Il Sud per uscire dalla crisi ha bisogno di inserirsi nella rivoluzione digitale che ha già lambito le regioni più sviluppate come Lombardia, Piemonte, Toscana, Emilia-Romagna. Occorre che i nostri piccoli e medi imprenditori (e non solo le poche grandi imprese meridionali) realizzino investimenti nella digitalizzazione dei processi produttivi, nella robotica, nell'informatizzazione, nella conservazione dei dati e nel loro utilizzo. E soprattutto è necessario curare la formazione professionale di giovani dotati di nuove competenze nonché evitare l'espulsione traumatica dalla produzione dei lavoratori più anziani ma ancora validi.

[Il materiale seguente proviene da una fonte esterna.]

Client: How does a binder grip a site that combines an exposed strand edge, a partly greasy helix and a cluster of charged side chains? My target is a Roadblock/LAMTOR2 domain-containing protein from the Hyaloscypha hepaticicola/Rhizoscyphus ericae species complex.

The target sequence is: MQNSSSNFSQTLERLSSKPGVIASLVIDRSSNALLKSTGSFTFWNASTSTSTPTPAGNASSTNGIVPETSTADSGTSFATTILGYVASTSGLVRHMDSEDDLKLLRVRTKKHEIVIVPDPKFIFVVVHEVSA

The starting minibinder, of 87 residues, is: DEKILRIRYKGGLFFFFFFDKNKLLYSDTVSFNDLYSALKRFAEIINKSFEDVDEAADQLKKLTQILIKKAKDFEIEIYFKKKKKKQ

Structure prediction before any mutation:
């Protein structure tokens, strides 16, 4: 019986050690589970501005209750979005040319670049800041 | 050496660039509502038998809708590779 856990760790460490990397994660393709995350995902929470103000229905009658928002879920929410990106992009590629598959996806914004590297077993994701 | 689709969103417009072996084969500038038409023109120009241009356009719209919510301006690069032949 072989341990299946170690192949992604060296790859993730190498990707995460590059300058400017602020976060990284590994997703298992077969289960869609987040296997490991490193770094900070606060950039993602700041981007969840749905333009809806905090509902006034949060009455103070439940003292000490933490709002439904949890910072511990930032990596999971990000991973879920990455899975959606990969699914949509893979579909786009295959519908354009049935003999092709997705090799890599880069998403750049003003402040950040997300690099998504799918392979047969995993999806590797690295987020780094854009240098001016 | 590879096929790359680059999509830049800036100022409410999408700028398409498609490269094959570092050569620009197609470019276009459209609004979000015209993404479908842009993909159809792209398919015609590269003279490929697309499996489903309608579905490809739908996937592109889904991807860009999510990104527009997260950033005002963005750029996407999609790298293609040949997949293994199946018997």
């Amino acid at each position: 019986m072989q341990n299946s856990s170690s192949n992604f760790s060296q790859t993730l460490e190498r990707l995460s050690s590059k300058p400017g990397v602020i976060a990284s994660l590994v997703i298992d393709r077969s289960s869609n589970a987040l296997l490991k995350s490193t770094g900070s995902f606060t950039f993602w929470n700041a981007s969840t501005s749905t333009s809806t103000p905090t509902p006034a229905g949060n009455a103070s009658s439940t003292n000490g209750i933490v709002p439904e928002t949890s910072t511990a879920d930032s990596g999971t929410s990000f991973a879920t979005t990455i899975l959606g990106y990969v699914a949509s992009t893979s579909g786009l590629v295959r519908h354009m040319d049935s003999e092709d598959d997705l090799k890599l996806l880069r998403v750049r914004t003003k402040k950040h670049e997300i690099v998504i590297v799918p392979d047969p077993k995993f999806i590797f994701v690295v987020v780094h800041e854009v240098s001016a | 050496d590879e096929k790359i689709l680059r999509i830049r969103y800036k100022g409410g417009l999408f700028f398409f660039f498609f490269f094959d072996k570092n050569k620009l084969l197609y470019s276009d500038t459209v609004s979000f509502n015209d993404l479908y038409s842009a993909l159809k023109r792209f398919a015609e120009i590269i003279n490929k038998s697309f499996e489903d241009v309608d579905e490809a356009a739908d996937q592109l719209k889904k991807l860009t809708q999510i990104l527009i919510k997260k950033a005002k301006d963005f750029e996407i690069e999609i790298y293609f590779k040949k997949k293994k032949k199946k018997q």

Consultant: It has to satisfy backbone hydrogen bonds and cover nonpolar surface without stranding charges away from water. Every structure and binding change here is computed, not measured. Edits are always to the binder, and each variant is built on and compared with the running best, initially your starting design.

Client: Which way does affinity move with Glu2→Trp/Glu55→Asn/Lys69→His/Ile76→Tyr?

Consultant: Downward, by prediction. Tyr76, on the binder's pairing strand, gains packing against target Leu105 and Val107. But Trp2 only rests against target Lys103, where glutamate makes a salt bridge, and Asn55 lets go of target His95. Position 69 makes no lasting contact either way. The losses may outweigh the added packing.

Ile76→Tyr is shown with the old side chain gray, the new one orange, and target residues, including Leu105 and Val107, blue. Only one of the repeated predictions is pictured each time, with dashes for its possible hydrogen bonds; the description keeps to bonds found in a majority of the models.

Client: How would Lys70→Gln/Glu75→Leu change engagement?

Per difendere e per espandere l'occupazione perciò non sono necessari soltanto migliaia di posti di lavoro nelle amministrazioni pubbliche locali, nei Comuni, e neppure gonfiare oltre misura gli organici nei servizi sociali come la sanità e l'istruzione di base.

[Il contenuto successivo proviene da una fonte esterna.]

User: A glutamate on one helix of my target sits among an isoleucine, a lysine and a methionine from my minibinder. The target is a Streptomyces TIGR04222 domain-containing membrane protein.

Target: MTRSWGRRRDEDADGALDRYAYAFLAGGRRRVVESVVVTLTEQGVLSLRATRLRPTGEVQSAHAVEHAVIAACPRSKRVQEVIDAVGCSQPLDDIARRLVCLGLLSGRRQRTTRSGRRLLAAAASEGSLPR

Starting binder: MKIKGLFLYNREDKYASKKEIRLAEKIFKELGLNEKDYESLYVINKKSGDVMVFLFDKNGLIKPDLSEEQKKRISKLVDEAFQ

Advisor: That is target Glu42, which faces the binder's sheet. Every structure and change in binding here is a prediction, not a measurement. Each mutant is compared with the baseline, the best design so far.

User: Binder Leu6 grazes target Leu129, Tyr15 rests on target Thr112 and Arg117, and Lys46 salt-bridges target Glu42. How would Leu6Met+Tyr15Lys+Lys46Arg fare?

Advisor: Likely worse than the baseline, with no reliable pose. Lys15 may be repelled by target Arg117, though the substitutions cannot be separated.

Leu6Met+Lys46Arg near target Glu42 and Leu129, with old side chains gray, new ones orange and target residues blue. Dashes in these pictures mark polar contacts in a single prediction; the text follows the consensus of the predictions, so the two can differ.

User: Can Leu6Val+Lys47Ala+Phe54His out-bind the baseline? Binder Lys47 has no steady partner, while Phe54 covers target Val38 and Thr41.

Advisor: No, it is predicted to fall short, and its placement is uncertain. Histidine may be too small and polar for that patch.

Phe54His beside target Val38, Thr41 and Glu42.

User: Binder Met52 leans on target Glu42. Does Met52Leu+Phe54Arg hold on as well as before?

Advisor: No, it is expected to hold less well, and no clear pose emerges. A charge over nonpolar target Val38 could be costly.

Nella campagna elettorale i candidati al Parlamento nelle liste del Partito democratico sono i più qualificati a presentare proposte calibrate, di buon senso, proposte all'altezza delle sfide che l'economia globalizzata impone anche alle popolazioni del Mezzogiorno. Non servono le fughe in avanti, anzi all'indietro, come sono le nostalgie per l'articolo 18 dello Statuto dei lavoratori. E neppure serve la gara a chi la spara più grossa pescando nei sogni di autogoverno sociale, sogni irrealistici in una società stratificata e dotata di istituzioni pubbliche diffuse, spesso sovrapposte, dunque da meglio coordinare.